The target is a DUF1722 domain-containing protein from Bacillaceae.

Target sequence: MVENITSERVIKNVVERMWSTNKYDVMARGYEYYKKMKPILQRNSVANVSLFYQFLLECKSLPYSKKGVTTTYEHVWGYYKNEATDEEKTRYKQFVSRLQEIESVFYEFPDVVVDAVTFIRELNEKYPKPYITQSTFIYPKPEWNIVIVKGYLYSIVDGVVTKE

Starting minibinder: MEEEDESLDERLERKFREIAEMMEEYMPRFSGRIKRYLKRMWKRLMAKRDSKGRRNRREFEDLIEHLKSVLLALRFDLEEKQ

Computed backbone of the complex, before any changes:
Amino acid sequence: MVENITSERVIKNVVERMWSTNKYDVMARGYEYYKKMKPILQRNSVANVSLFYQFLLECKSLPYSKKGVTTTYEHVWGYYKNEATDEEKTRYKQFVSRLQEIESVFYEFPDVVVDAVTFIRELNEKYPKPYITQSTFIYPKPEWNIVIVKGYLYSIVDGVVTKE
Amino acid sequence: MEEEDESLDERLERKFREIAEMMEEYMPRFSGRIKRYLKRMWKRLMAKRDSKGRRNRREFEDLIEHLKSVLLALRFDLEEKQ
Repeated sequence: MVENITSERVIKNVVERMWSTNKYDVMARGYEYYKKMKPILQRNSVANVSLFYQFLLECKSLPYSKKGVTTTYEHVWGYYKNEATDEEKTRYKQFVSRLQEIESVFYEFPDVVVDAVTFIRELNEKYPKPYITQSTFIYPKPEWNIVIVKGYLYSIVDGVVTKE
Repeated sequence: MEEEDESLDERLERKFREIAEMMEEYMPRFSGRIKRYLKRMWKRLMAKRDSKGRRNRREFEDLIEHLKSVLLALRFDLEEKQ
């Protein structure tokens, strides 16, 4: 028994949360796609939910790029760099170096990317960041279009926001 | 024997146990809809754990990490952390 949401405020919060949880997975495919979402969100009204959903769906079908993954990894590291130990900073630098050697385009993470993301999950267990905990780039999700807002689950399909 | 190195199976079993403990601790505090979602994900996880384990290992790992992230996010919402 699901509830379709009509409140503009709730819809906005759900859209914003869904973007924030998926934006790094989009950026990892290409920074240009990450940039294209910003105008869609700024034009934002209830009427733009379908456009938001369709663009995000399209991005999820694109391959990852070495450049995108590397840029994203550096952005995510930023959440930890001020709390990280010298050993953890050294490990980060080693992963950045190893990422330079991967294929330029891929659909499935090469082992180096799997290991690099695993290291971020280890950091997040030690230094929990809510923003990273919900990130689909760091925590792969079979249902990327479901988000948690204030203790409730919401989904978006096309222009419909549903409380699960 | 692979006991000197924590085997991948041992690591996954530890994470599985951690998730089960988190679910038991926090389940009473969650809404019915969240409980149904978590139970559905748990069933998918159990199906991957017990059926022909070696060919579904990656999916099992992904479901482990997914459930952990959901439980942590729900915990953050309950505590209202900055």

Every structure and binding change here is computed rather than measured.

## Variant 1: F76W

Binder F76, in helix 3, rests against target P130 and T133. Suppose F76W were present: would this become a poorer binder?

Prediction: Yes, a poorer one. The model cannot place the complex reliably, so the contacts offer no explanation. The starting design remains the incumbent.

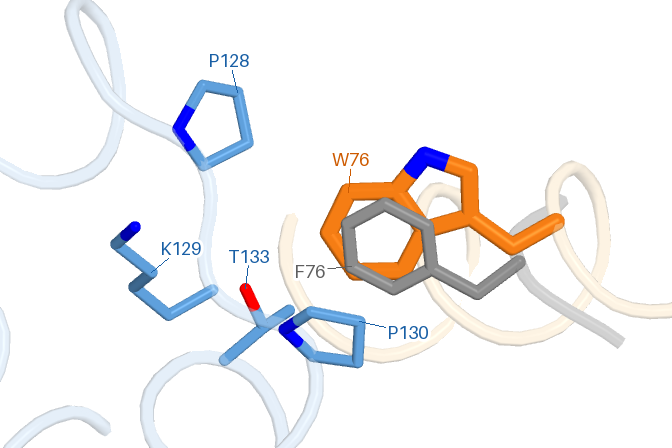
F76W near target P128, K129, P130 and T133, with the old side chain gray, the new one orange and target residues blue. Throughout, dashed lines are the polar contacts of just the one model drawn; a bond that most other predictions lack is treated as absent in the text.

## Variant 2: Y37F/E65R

──────────

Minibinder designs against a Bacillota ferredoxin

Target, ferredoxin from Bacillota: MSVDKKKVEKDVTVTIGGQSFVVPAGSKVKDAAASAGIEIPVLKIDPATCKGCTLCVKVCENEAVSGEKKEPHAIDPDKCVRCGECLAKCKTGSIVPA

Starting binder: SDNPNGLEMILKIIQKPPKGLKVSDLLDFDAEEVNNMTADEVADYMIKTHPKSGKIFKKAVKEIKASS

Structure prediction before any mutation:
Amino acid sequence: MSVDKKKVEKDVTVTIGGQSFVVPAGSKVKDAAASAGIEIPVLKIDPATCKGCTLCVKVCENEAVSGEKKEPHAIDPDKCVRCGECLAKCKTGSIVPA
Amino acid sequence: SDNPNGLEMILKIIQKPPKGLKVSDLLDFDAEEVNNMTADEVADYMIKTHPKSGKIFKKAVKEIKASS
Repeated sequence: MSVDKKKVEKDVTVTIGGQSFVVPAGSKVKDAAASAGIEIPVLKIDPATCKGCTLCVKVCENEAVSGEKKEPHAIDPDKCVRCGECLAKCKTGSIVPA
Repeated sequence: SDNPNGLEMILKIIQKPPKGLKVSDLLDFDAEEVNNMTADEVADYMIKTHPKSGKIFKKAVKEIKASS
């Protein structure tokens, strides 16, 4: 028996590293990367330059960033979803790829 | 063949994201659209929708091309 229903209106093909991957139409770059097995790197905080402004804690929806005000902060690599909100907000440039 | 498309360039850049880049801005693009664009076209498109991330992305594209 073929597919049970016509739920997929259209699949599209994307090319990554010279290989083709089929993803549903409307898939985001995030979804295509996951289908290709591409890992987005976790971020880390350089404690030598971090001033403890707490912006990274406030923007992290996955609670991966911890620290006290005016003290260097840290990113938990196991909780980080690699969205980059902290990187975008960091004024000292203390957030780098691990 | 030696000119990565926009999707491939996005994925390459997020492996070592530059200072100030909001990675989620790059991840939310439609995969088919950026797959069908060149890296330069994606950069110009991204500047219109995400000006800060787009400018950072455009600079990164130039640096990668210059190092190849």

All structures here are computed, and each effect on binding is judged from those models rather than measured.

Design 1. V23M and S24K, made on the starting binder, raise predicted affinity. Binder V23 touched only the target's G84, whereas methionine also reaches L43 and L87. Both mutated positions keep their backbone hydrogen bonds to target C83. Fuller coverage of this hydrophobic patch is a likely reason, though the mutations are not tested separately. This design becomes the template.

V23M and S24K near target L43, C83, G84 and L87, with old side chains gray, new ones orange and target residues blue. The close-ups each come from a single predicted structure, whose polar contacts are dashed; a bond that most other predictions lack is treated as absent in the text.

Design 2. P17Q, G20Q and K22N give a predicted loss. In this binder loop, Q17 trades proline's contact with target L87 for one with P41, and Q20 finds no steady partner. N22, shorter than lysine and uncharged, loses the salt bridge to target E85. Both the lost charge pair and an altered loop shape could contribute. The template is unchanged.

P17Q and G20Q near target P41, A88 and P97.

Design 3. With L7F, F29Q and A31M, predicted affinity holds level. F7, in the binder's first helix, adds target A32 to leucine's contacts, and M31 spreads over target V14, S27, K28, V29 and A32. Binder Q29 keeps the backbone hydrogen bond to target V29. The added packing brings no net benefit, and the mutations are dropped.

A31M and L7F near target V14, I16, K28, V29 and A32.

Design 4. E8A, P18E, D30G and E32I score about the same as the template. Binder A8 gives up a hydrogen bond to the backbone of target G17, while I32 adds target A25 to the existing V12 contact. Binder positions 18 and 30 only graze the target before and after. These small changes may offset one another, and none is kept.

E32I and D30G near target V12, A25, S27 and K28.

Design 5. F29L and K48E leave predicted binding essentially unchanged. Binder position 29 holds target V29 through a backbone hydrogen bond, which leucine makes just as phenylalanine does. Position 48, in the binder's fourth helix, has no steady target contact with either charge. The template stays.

──────────

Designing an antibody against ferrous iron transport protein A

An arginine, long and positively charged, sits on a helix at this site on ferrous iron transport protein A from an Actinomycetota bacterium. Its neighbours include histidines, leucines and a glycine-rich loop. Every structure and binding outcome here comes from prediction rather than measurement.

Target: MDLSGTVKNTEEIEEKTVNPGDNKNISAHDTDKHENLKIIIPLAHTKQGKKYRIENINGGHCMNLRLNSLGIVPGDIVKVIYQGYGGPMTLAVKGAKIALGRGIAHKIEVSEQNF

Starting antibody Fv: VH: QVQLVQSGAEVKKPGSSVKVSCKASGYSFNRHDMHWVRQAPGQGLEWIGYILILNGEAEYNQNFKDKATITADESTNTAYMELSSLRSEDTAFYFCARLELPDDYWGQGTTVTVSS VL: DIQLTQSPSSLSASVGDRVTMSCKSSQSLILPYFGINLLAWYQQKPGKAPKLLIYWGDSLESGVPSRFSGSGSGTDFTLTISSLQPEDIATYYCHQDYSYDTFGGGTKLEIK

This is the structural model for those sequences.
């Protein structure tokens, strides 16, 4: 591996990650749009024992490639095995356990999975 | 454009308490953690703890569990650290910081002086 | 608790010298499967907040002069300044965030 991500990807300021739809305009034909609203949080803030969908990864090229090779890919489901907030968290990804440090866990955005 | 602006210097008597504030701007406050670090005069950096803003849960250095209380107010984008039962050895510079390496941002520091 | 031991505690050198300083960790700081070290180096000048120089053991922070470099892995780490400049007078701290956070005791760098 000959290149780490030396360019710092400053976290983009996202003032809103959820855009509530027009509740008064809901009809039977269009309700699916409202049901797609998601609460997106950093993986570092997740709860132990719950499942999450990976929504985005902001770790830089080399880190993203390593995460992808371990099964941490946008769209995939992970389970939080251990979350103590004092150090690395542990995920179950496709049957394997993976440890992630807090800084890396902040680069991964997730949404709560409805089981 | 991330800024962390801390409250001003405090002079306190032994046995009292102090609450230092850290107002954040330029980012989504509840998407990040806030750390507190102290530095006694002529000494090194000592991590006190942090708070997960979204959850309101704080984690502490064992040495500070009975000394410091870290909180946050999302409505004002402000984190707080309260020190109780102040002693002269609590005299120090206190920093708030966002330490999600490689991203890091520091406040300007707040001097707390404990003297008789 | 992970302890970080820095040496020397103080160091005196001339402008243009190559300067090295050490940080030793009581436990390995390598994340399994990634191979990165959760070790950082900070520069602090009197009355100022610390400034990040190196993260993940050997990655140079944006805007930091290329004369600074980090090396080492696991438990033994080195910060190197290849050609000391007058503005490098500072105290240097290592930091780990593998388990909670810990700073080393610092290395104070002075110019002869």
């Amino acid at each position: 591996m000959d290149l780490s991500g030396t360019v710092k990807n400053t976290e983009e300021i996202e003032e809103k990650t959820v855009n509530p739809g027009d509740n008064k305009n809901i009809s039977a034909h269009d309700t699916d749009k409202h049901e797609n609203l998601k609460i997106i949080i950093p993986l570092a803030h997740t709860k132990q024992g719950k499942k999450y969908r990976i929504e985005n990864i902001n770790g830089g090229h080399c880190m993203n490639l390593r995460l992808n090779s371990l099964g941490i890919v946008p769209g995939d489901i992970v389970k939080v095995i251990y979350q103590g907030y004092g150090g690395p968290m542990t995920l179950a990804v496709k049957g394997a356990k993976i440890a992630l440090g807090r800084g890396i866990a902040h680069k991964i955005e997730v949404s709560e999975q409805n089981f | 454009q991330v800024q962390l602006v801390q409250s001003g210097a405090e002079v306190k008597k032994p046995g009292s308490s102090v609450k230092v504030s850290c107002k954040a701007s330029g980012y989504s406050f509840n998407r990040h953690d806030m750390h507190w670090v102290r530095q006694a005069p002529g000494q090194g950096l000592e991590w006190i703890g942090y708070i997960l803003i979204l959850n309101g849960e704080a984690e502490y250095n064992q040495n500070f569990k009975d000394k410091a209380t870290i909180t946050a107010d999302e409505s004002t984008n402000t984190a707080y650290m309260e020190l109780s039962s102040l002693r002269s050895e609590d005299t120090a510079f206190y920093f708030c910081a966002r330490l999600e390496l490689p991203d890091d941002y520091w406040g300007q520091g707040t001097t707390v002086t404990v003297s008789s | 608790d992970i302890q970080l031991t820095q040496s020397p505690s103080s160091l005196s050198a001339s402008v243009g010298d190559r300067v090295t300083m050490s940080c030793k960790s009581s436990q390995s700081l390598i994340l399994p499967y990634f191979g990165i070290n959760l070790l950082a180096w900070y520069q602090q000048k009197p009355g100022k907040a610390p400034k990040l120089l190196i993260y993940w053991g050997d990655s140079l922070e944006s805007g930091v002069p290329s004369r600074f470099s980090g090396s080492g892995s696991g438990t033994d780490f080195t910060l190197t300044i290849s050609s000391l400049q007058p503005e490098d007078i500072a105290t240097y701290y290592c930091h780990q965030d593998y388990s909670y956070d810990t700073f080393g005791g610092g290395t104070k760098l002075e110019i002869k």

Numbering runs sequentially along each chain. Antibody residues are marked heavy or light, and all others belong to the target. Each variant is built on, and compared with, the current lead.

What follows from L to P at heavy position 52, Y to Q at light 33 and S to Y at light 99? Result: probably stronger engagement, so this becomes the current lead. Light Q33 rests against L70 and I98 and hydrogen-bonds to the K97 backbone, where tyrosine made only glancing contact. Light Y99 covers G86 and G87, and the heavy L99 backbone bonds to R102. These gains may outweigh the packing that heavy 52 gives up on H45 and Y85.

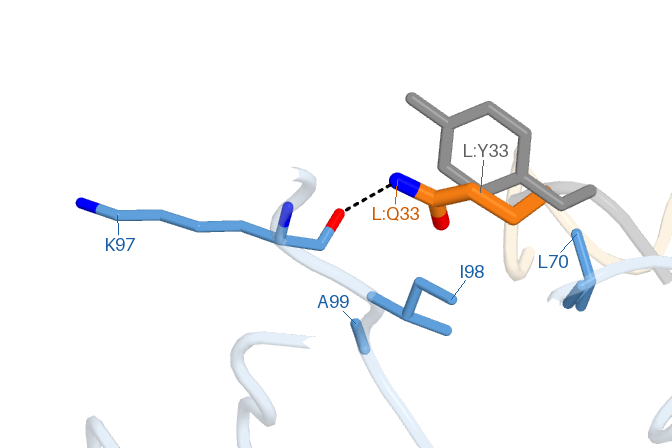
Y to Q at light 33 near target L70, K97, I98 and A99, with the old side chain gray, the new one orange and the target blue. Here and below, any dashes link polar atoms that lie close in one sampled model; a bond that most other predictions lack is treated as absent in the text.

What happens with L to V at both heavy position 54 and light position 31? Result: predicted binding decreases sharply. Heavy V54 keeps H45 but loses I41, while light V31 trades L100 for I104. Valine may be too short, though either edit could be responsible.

──────────

**Goal of the exercise**
Among the records above, which lines hold the word "Every"? Copy each one.

**Response box**
Every structure and binding change here is computed rather than measured.
An arginine, long and positively charged, sits on a helix at this site on ferrous iron transport protein A from an Actinomycetota bacterium. Its neighbours include histidines, leucines and a glycine-rich loop. Every structure and binding outcome here comes from prediction rather than measurement.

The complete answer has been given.